(Data extracted from a collection)
· · · · ·

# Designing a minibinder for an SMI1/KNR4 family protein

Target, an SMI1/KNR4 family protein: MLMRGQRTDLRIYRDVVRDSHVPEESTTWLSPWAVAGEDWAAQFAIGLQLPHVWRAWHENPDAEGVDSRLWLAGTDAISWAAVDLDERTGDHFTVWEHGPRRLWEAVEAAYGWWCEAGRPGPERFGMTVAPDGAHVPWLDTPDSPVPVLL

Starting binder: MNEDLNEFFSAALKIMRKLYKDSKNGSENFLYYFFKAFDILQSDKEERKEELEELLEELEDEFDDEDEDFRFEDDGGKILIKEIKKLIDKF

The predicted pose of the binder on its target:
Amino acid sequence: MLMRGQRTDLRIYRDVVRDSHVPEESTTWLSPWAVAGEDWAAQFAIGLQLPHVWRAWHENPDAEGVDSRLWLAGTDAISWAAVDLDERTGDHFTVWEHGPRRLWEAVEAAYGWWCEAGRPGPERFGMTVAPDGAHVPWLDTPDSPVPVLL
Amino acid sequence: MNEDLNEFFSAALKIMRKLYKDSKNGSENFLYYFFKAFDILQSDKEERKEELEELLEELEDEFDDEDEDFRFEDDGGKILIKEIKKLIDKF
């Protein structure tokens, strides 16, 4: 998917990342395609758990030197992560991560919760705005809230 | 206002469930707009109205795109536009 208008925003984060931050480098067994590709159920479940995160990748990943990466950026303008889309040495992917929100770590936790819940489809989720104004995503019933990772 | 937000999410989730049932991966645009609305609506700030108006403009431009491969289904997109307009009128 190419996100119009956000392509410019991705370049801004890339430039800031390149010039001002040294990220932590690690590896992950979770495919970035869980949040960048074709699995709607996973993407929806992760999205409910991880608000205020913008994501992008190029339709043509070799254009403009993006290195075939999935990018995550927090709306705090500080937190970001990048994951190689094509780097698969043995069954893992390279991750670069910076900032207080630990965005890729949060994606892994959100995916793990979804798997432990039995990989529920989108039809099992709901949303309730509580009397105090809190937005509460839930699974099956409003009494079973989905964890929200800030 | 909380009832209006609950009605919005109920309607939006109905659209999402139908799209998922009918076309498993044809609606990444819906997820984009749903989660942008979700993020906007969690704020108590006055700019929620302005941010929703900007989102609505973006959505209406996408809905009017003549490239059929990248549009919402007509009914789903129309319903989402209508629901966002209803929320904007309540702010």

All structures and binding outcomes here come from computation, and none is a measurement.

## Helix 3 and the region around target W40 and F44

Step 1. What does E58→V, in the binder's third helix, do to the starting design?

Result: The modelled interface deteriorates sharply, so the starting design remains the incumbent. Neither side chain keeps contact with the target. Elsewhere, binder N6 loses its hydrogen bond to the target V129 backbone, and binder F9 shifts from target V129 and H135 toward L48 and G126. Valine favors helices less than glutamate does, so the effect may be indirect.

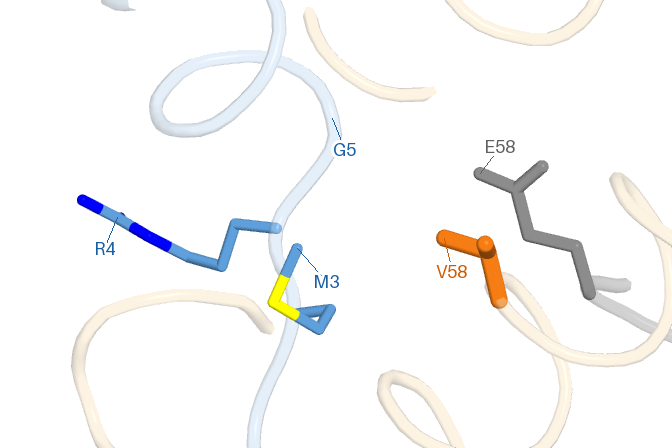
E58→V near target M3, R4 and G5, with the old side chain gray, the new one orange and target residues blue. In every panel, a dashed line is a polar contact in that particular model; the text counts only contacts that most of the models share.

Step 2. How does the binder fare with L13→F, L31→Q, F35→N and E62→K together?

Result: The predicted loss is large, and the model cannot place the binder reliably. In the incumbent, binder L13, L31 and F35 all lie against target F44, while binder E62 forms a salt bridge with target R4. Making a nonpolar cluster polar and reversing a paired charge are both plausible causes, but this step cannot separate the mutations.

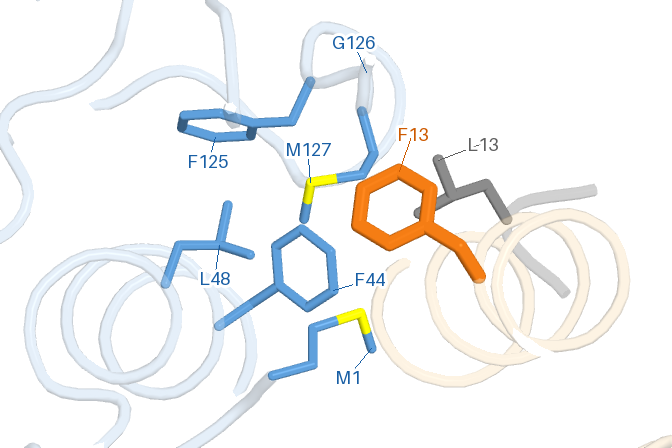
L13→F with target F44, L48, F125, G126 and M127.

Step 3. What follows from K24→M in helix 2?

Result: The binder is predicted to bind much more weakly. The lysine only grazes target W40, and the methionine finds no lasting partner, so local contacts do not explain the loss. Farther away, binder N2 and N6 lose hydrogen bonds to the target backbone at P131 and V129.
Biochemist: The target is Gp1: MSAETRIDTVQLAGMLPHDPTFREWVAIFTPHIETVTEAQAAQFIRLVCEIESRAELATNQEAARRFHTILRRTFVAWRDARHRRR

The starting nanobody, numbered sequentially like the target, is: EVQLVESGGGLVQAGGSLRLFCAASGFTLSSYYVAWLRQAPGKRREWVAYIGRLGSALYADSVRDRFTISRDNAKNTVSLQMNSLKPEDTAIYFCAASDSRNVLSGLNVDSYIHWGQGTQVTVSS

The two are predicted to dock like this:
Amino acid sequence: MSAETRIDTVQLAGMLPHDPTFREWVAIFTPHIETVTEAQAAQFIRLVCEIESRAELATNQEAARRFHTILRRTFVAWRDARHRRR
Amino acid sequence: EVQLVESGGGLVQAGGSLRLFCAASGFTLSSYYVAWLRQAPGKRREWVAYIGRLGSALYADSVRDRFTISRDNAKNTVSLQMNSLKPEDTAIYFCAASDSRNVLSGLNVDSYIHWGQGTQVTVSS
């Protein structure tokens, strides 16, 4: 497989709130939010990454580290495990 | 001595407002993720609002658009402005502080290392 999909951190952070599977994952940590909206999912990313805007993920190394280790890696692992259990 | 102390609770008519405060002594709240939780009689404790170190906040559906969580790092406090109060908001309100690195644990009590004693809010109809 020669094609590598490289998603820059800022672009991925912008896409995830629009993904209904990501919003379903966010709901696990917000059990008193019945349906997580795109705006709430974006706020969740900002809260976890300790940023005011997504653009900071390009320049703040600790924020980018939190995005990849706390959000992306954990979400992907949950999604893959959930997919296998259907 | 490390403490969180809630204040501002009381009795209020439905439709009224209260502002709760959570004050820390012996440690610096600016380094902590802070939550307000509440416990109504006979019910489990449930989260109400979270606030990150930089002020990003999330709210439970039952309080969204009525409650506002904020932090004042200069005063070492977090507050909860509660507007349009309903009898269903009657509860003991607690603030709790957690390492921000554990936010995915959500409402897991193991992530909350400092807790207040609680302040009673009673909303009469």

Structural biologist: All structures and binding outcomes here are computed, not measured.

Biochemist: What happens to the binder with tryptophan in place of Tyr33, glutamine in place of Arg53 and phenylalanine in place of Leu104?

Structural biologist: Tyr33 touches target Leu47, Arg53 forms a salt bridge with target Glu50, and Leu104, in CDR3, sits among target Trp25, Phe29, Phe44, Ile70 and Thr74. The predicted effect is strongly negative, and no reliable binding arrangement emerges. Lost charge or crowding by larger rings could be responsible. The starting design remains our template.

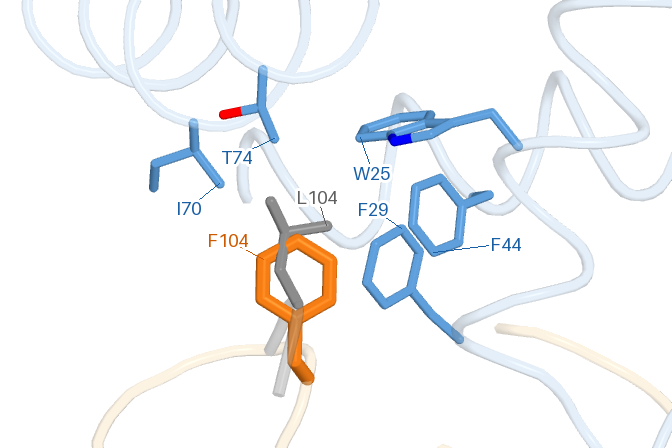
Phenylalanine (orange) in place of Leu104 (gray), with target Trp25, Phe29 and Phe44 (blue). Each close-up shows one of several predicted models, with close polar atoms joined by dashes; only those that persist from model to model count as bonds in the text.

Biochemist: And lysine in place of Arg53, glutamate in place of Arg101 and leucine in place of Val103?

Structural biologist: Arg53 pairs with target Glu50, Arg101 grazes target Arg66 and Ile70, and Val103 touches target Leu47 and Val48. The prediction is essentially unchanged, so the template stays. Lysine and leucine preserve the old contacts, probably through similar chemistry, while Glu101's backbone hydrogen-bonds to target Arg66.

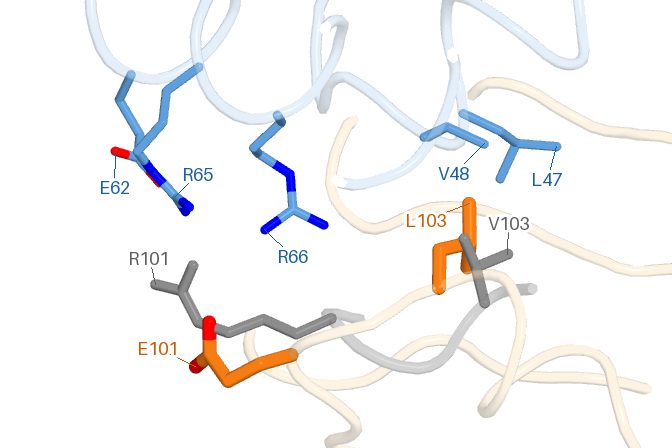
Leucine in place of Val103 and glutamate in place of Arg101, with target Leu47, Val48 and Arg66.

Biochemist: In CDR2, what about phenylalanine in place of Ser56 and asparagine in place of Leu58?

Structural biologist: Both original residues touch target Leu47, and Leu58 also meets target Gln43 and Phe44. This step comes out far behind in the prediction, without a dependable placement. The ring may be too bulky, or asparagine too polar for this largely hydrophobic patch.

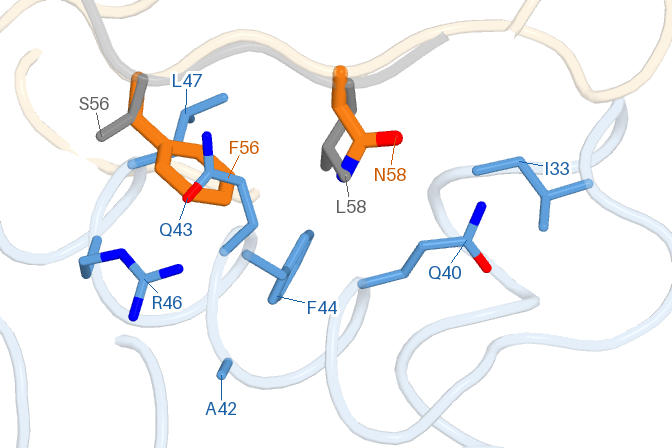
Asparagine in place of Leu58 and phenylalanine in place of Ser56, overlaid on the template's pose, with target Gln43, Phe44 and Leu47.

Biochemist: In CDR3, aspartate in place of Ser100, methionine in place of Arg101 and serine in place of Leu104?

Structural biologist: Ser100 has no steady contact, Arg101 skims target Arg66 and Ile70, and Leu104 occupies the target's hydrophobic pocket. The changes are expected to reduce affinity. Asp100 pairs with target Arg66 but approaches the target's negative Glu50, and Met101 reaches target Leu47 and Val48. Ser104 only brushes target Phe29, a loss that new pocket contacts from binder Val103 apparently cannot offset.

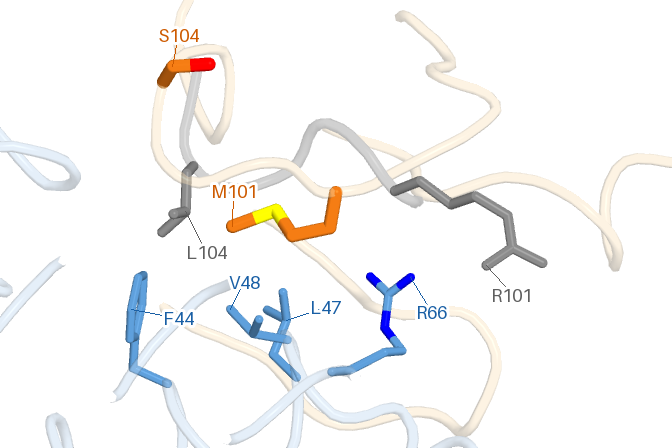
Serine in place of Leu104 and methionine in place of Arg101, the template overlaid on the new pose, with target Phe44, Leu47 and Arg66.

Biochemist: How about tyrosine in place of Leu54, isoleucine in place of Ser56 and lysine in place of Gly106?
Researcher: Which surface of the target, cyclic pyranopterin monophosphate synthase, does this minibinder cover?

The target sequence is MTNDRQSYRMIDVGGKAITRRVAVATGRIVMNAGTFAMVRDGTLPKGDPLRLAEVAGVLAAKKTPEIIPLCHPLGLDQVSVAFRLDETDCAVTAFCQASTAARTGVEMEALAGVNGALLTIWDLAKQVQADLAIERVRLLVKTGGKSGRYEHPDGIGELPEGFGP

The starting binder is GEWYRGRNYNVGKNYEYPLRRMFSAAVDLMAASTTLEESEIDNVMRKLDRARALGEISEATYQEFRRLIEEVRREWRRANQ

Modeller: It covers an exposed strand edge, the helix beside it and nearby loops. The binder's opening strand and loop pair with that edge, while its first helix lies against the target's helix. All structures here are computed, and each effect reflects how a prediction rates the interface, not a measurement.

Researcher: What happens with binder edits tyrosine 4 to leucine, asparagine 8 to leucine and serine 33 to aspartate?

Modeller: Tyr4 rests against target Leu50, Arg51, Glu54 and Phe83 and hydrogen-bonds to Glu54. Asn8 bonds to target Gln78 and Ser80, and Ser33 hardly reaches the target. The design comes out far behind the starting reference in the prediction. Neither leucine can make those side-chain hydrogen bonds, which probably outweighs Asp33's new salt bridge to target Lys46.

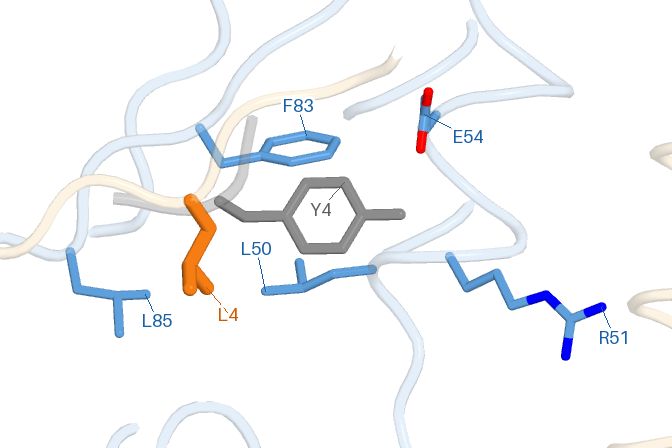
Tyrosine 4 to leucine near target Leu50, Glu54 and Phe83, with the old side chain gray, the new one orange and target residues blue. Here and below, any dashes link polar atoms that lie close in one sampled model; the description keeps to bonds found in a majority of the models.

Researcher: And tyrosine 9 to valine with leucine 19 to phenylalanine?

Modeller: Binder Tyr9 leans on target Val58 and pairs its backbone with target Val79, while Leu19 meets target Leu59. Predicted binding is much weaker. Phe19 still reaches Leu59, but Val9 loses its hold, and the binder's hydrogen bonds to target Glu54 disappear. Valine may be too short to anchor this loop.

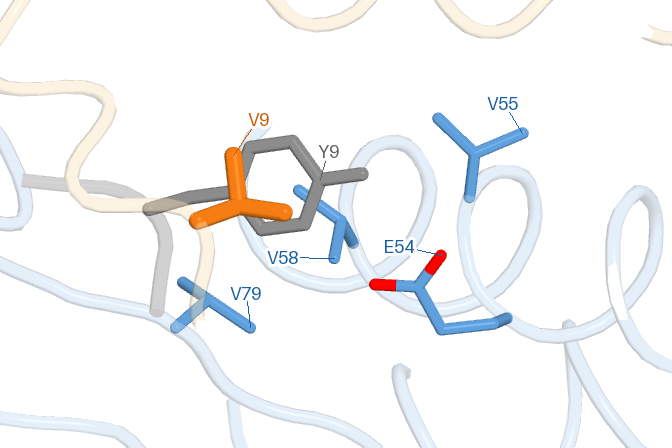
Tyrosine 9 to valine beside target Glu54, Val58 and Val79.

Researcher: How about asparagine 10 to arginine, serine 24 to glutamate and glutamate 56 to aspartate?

· · · · ·

§ **TASK ITEM**: Going by the entries above, repeat exactly the lines that start at the line with "Biochemist: How about" and go on through the line with "Researcher: And tyrosine". Pictures are not part of the copy.

§ **RESULT**:
Biochemist: How about tyrosine in place of Leu54, isoleucine in place of Ser56 and lysine in place of Gly106?
Researcher: Which surface of the target, cyclic pyranopterin monophosphate synthase, does this minibinder cover?

The target sequence is MTNDRQSYRMIDVGGKAITRRVAVATGRIVMNAGTFAMVRDGTLPKGDPLRLAEVAGVLAAKKTPEIIPLCHPLGLDQVSVAFRLDETDCAVTAFCQASTAARTGVEMEALAGVNGALLTIWDLAKQVQADLAIERVRLLVKTGGKSGRYEHPDGIGELPEGFGP

The starting binder is GEWYRGRNYNVGKNYEYPLRRMFSAAVDLMAASTTLEESEIDNVMRKLDRARALGEISEATYQEFRRLIEEVRREWRRANQ

Modeller: It covers an exposed strand edge, the helix beside it and nearby loops. The binder's opening strand and loop pair with that edge, while its first helix lies against the target's helix. All structures here are computed, and each effect reflects how a prediction rates the interface, not a measurement.

Researcher: What happens with binder edits tyrosine 4 to leucine, asparagine 8 to leucine and serine 33 to aspartate?

Modeller: Tyr4 rests against target Leu50, Arg51, Glu54 and Phe83 and hydrogen-bonds to Glu54. Asn8 bonds to target Gln78 and Ser80, and Ser33 hardly reaches the target. The design comes out far behind the starting reference in the prediction. Neither leucine can make those side-chain hydrogen bonds, which probably outweighs Asp33's new salt bridge to target Lys46.

Tyrosine 4 to leucine near target Leu50, Glu54 and Phe83, with the old side chain gray, the new one orange and target residues blue. Here and below, any dashes link polar atoms that lie close in one sampled model; the description keeps to bonds found in a majority of the models.

Researcher: And tyrosine 9 to valine with leucine 19 to phenylalanine?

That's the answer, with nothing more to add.